Boston Sunday Globe

Mass. family awaits news on relative missing in Maui fire

- By John R. Ellement GLOBE STAFF and Nick Stoico GLOBE CORRESPOND­ENT John R. Ellement can be reached at john.ellement@globe.com. Nick Stoico can be reached at nick.stoico@globe.com. Jeremiah Manion of the Globe staff contribute­d to this report. Material f

Beth McLeod is hopeful that a close relative she has not heard from since Wednesday will be located among those who sought shelter as fires began to ravage Maui last week.

Linda Vaikeli and her husband, Sione Vaikeli, are longtime residents of Lahaina, said McLeod, of Rochester, Mass. The oceanfront community was hit with a devastatin­g blaze that began last Tuesday and still had not been fully contained as of Saturday morning.

“She was alone at the time because her husband had to leave for a doctor’s appointmen­t, and this was before everything started,” McLeod said in an interview.

Sione Vaikeli tried to return home to his wife but public safety officials wouldn’t allow him to re-enter the neighborho­od as the fire raged, McLeod said. Residents were being allowed back into the area on Friday with a curfew in place from 10 p.m. to 6 a.m.

McLeod said Sione Vaikeli was searching shelters for his wife on Friday but she had not heard from him since then.

At least 80 people have died in the Maui fire, and officials warned the death toll would likely rise as search and rescue operations continue. Cadaversni­ffing dogs were deployed to search for the dead, Maui County Mayor Richard Bissen Jr. said.

Lahaina is a town of about 13,000 people, and Maui county officials said about 4,500 people are in need of shelter. The fire destroyed nearly 1,700 structures, almost all residentia­l homes, officials said.

The Vaikelis are the grandparen­ts of McLeod’s two children and have been frequent visitors to her Rochester home over the years.

McLeod said she texted Linda Vaikeli with a recipe around 3:30 a.m. Wednesday — Hawaii is six hours behind Boston — and got a thank you text in response.

No one has heard from Linda Vaikeli since, she said. She is 69 years old and her husband is two years younger, McLeod said.

Sione Vaikeli, who has family on the other side of the island, has been checking shelters for his wife, an effort he completed Thursday night without locating her, McLeod said.

McLeod has been using the Internet and the American Red Cross to share informatio­n about Linda Vaikeli, who often uses a cane when she walks and has other health issues requiring regular medication.
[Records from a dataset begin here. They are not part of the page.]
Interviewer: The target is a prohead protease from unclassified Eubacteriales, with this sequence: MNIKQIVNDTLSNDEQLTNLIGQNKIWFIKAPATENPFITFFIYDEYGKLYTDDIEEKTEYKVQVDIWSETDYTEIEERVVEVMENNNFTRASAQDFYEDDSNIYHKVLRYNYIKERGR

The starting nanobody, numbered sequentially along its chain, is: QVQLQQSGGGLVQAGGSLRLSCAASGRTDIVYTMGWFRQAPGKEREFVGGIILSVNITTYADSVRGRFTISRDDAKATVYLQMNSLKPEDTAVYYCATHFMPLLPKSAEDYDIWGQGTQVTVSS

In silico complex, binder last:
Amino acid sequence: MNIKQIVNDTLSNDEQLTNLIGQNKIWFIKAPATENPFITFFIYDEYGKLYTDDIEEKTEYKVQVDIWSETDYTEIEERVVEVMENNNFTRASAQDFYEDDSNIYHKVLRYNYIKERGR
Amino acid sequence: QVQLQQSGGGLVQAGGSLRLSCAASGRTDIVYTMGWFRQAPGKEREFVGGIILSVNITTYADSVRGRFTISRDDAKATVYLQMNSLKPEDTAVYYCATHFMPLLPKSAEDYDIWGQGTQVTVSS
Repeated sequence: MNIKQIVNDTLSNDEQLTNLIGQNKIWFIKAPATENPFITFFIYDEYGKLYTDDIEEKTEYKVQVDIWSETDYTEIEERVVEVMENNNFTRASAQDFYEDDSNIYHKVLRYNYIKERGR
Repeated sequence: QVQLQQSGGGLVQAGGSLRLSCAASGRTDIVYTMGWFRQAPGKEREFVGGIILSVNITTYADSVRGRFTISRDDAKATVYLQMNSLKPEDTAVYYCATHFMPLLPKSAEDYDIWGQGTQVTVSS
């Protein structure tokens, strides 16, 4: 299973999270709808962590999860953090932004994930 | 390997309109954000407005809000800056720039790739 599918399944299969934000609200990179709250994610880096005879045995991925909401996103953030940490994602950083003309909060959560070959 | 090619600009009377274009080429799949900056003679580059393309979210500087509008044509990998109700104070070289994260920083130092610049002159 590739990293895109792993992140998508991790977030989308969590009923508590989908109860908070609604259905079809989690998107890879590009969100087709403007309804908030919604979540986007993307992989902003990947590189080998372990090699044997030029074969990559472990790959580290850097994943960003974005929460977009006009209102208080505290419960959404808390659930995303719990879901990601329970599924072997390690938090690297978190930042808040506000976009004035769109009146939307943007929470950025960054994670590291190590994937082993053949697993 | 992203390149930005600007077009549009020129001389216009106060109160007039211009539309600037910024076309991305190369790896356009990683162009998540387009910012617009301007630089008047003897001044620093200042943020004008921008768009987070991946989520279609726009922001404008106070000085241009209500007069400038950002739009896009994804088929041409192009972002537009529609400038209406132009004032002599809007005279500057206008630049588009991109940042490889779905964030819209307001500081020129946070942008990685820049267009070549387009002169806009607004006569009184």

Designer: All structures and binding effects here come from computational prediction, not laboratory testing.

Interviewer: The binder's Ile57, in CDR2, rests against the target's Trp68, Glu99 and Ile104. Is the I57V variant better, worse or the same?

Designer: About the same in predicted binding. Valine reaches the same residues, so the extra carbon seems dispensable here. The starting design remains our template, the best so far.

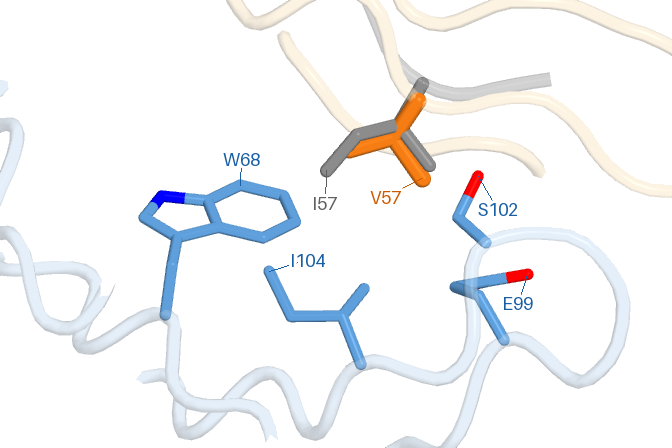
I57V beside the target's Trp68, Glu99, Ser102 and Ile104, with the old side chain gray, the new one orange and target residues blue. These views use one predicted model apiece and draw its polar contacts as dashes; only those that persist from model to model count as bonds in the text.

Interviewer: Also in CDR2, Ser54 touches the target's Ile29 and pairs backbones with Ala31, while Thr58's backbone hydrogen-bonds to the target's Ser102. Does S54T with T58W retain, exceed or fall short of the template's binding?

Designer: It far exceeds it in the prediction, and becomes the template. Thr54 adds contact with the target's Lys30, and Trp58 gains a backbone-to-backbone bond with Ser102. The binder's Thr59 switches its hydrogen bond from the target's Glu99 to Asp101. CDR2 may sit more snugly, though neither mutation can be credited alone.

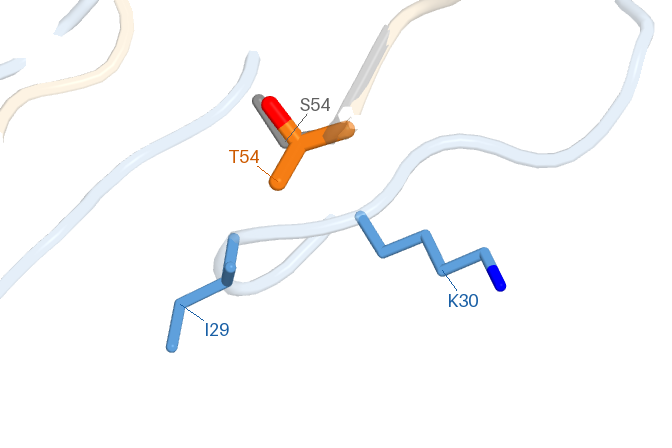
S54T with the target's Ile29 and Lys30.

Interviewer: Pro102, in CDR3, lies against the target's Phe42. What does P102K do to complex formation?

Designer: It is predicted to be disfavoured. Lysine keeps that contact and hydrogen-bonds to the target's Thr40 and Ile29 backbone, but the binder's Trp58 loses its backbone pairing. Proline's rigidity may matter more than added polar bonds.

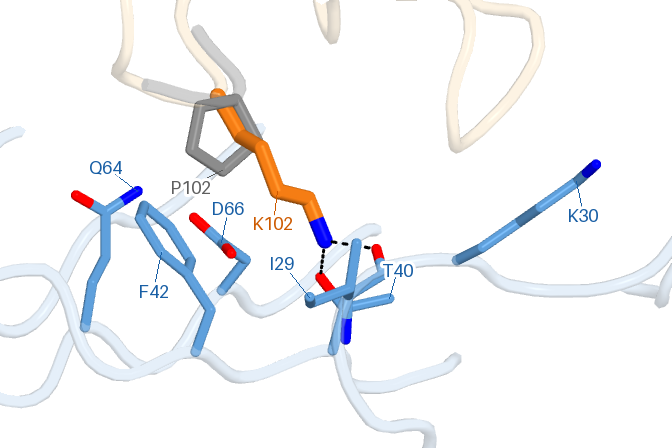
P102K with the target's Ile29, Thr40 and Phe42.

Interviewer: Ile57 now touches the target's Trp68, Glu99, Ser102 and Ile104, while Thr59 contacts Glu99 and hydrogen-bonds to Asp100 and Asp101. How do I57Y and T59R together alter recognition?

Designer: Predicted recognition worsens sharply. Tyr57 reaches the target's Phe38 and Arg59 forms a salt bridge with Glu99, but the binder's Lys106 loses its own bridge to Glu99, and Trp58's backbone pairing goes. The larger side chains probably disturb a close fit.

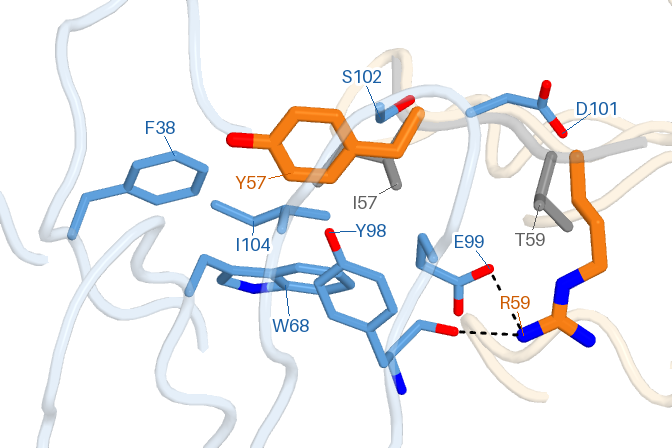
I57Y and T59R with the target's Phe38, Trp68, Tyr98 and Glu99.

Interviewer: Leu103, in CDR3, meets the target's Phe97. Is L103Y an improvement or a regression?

McLeod has agreed to interviews with the Globe and other outlets in an effort to get informatio­n — and photograph­s — circulatin­g among rescuers and officials helping people affected by the massive fire.

McLeod, who lived on Maui in the mid-1990s, has also been poring over images of Lahaina and located what she knows was the spot where the Vaikelis were living in an apartment building.

“I’m pretty positive their whole apartment complex and everything around is completely burned to the ground,” McLeod said.

She said he hopes that as frantic evacuation­s were underway in Lahaina someone was able to help Linda Vaikeli escape the flames.

“I’m hoping that somebody comes across her,” she said.